**Black holes** are one of the most famous predictions of Einstein’s theory of general relativity. They are trapped regions of space, characterised by electric charge, mass and rate of rotation, from which nothing can escape. **Supermassive** black holes exist at the centre of probably every galaxy, with a mass ten to one hundred billion times greater than the sun.

General relativity provides us with a broad description of black hole dynamics. But any successful quantum theory of gravity should be able to explain their microscropic origins.

The quantity called** entropy** gives the number of microscopic configurations that could produce a given measurable observation. Stephen Hawking famously discovered black holes have both a temperature and an entropy. Moreover the entropy is precisely one quarter the area of the event horizon (black hole boundary) in appropriate units. Physicists want to understand the origin of this entropy. How is it configured on a microscopic scale?

For certain supersymmetric black holes - mathematical cousins of those that exist in the real world - string theory has been able to answer this precisely.

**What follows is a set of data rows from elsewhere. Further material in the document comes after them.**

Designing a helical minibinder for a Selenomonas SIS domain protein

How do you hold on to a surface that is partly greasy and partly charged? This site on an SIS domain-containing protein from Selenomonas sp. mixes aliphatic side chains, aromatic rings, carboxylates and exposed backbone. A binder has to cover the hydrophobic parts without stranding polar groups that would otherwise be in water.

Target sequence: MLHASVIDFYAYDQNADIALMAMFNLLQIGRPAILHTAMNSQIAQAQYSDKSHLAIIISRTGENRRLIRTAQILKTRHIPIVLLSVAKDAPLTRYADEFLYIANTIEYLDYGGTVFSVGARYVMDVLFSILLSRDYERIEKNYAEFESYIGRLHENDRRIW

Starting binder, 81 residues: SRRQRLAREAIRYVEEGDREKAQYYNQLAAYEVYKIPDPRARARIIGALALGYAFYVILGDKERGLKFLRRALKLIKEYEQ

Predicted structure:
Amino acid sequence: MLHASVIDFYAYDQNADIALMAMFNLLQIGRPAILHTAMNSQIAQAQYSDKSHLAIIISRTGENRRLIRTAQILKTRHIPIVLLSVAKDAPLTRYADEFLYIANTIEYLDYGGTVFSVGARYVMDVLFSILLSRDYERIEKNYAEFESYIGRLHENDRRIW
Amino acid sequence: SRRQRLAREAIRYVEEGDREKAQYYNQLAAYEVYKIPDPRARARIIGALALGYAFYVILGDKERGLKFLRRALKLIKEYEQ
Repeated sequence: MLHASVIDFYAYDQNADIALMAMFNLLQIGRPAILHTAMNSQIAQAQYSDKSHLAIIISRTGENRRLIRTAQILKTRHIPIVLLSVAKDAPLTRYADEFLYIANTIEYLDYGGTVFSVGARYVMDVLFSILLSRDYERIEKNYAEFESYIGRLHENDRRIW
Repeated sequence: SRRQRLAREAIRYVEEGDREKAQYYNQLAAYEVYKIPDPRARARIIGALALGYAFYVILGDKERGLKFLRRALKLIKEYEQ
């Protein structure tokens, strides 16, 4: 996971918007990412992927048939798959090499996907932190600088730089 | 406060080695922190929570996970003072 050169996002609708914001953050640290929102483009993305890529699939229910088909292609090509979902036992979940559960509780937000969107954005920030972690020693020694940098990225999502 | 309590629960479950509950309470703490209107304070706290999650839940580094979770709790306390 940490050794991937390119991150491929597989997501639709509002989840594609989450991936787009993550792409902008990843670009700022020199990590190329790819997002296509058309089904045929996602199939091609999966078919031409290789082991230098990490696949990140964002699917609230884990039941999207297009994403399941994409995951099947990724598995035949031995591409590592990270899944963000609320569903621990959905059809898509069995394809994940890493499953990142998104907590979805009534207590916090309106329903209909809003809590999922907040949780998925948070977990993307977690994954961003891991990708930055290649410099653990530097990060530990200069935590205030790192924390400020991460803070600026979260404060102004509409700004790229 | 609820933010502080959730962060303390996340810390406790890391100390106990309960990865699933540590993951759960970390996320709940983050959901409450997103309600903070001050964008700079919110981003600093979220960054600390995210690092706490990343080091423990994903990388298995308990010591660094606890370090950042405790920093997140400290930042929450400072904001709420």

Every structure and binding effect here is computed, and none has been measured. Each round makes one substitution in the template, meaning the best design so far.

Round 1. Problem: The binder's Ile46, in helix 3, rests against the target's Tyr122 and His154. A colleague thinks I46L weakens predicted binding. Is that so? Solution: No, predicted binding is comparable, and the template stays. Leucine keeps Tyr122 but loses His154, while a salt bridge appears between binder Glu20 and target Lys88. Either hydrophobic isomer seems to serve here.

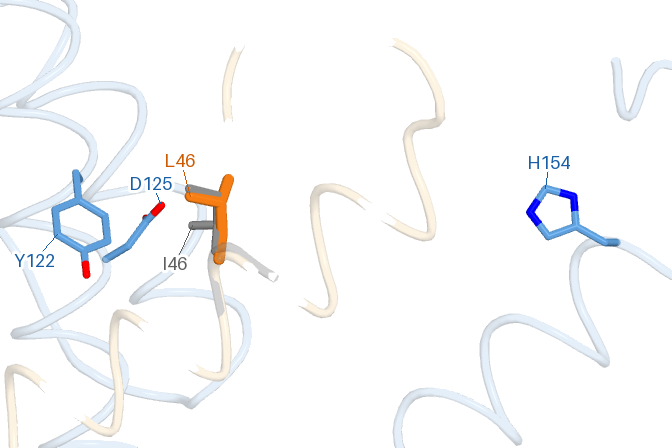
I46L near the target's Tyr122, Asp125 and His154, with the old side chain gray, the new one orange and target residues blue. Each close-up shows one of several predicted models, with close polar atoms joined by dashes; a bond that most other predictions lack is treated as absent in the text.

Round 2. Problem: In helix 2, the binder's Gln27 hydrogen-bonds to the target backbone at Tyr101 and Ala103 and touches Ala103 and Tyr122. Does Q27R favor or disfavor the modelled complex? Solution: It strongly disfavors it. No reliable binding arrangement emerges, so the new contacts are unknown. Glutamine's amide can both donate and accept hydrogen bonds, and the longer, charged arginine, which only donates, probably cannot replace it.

In these cases the microscopic configurations can be counted using D-branes, fully agreeing with Hawking’s result. The calculation was first done by Strominger and Vafa in 1996 for a class of 5-dimensional black holes.

This method has since been extended to black holes in many different dimensions. More precise entropy computations are continually undertaken. There is an ongoing program that applies these techniques to further examples.

A second well-known problem concerns whether information is lost in black holes. An ordered physical state, like an encyclopedia, contains information. Throw the encyclopedia into a black hole, and the information seems to disappear behind the event horizon to be lost forever.

Over the last forty years physicists have learnt that black holes evaporate. According to Hawking’s partially quantum calculations, an evaporating black hole will emit only heat energy: there will be no traces of the objects that formed the black hole. But this seems to contradict quantum mechanics, which claims that information is never lost. Which is right?

String theorists attack the problem using the AdS/CFT correspondence. This relates purely gravitational systems with purely quantum counterparts. On the gravity side, a black hole can form, grow and evaporate. This process becomes an evolving quantum state on the QFT side. Quantum mechanics then holds, and information is not lost.

This is an example of a **holographic argument**. These play a vital role in research today and may become cornerstones of future physics. The method is generally viewed as answering the question of whether information is lost. However it is not very constructive: it doesn’t tell us what actually happens when black holes evaporate.